Men are welcome, but Women Grow creates events that attract women. Attendees describe events as electric and exciting. The meetings might mingle yoga, games, and balloons with lighting speeches and product introductions. Educator and designer, Kristin Williams reported on a Women Grow Summit:
“The women I saw were strong and fearless while also being compassionate and approachable. They didn’t take any shit – and let us know that we shouldn’t either. These women weren’t afraid to be real, even if it meant cursing (which I found incredibly cool – it reminded us that we don’t have to be ‘good little girls’ and made us feel more intimate with the speaker). I left feeling empowered and excited with tons of new connections that I know will help make my dreams a reality.”
• Harvesters: Many producers regularly employee females as harvest workers in detailed work. At refinery29.com, Naomi Gibbons wrote, “a trimmer sits there with small scissors and trims off all of the leaves, all of the sticks, and gets it down to the very nug that is sold.
Gibbons continues, “Growers often like women trimmers more because we’re detail-oriented and our hands are more nimble [sic], so we can really get into the nug.” Others have reported a risk of working under pressure and without FLSA protections.
As the harvest season looms, growers will staff up with temporary trimmers who work for pay by the pound. Experienced and patient trimmers can earn major money, but others find the work tedious and even painful.
• Leadership: Women have created positions of their own, started entrepreneurial ventures, and taken leadership roles in advice and management.
Women enjoy a specific advantage. Fair or not, they are not perceived as potheads or stoners. Fact or not, women seem to use modestly and moderately. Profiling tells you that women prefer chardonnay and edibles while men want a beer with their smoke.
The apparent disconnect lets women lean in to lead in advocacy, legislation, and services.
§ Tahira Rehmatullah, a Yale M.B.A., is a leading cannabis consultant. Formerly the General Manager at Marley Natural, she has promoted venture capital interest in cannabis startups as president of T3 Enterprises, Managing Director of Hypur Ventures, and CFO of MTech Acquisition Corp.
§ Toni Fox is the owner of 3D Cannabis Center in Denver. She writes, “I am a passionate activist currently focused on ending cannabis prohibition. I am a grateful and loving mother of two amazing children and am married to the love of my life” (LinkedIn). Under her management, 3D Cannabis Center would make the first sale of recreational use cannabis in Colorado.

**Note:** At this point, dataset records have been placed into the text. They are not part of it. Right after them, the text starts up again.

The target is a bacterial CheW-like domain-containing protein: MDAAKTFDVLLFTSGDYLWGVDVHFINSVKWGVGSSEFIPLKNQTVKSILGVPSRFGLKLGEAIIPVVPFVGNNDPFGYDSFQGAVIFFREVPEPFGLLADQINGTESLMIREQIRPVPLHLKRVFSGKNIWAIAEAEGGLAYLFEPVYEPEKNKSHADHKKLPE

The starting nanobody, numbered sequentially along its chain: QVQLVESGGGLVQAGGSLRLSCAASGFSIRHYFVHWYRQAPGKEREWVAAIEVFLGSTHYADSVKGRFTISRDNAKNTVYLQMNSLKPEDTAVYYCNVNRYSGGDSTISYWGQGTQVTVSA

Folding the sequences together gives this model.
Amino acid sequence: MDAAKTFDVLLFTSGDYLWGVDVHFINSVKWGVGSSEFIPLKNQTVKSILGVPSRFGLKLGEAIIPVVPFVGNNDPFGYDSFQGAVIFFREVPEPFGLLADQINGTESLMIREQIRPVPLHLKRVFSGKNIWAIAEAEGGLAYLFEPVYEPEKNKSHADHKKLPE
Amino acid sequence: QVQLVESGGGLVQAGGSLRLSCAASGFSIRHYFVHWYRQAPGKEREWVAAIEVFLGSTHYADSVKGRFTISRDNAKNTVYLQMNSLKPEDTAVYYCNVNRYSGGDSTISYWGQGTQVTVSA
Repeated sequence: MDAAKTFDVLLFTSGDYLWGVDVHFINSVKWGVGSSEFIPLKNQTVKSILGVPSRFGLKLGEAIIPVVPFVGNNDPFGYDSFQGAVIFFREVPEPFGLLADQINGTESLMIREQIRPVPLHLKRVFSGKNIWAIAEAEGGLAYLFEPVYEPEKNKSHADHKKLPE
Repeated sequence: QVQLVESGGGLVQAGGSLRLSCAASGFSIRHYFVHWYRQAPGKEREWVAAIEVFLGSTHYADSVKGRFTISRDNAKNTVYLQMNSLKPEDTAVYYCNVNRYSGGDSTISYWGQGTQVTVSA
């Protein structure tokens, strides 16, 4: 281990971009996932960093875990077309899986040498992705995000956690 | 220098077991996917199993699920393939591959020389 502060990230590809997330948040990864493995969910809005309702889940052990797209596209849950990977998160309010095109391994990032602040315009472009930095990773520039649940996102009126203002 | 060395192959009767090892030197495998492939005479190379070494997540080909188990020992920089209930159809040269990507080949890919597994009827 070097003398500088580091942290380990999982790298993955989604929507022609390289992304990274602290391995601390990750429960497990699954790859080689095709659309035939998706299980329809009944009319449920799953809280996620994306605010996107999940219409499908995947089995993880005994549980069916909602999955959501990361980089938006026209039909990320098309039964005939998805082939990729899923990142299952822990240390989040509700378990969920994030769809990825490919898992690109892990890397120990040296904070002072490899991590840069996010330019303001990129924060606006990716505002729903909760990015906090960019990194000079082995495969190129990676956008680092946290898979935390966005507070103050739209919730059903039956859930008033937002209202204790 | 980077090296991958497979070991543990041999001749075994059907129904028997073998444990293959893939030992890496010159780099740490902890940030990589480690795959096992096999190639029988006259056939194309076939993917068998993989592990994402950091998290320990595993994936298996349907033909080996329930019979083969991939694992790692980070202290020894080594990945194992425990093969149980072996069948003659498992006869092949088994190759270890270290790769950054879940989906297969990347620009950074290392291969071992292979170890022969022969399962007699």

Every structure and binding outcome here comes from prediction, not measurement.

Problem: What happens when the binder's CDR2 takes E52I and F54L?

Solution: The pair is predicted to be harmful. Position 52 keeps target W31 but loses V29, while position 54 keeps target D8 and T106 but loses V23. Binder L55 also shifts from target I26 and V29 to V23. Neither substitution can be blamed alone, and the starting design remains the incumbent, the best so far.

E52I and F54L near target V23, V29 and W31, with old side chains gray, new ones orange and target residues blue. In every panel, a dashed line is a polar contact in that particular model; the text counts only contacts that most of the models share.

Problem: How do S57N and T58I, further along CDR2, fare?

§ Jessica Peters is a trained clinician with personal experience with female reproductive disorders. She moved from her experience as Harborside Health Center to create Moxie Meds, “a company specializing in cannabis tinctures for female patients. Medical cannabis by women for women, Moxie Meds combines MCT oil and full plant extract to provide the best possible medications to assist with menstrual cramps, hormonally-related stress, menopausal symptoms, and other reproductive concerns” (Women of Cannabiz).
§ Amy Poinsett and Jessica Bilingsley, founders of MJFreeway, introduced the gold standard for cannabis tracking software. They have struggled to revamp the Freeway after a significant security breach, but they remain the go-to POS system designed specifically for cannabis dispensaries.
Making Moves with Perception and Power
Women in the cannabis industry have positioned themselves as dispensary owners, farms and processors, legal services, investment consultants, and prominent advocates. They have moved in where men lack interest, taken risks others avoid, and bring unique vision and passion to the industry.
The cannabis industry continues to evolve, but currently, it invites collaboration and energy in no fear environments. Everything about it is new and dynamic. So, it lacks the entrenched hierarchies of male-dominated business traditions.
Women should continue to grow and gain influence. The potential revenues and profits hold a very visible threat. The threat of big Agra, large processors, and strict enforcement are not women-centric.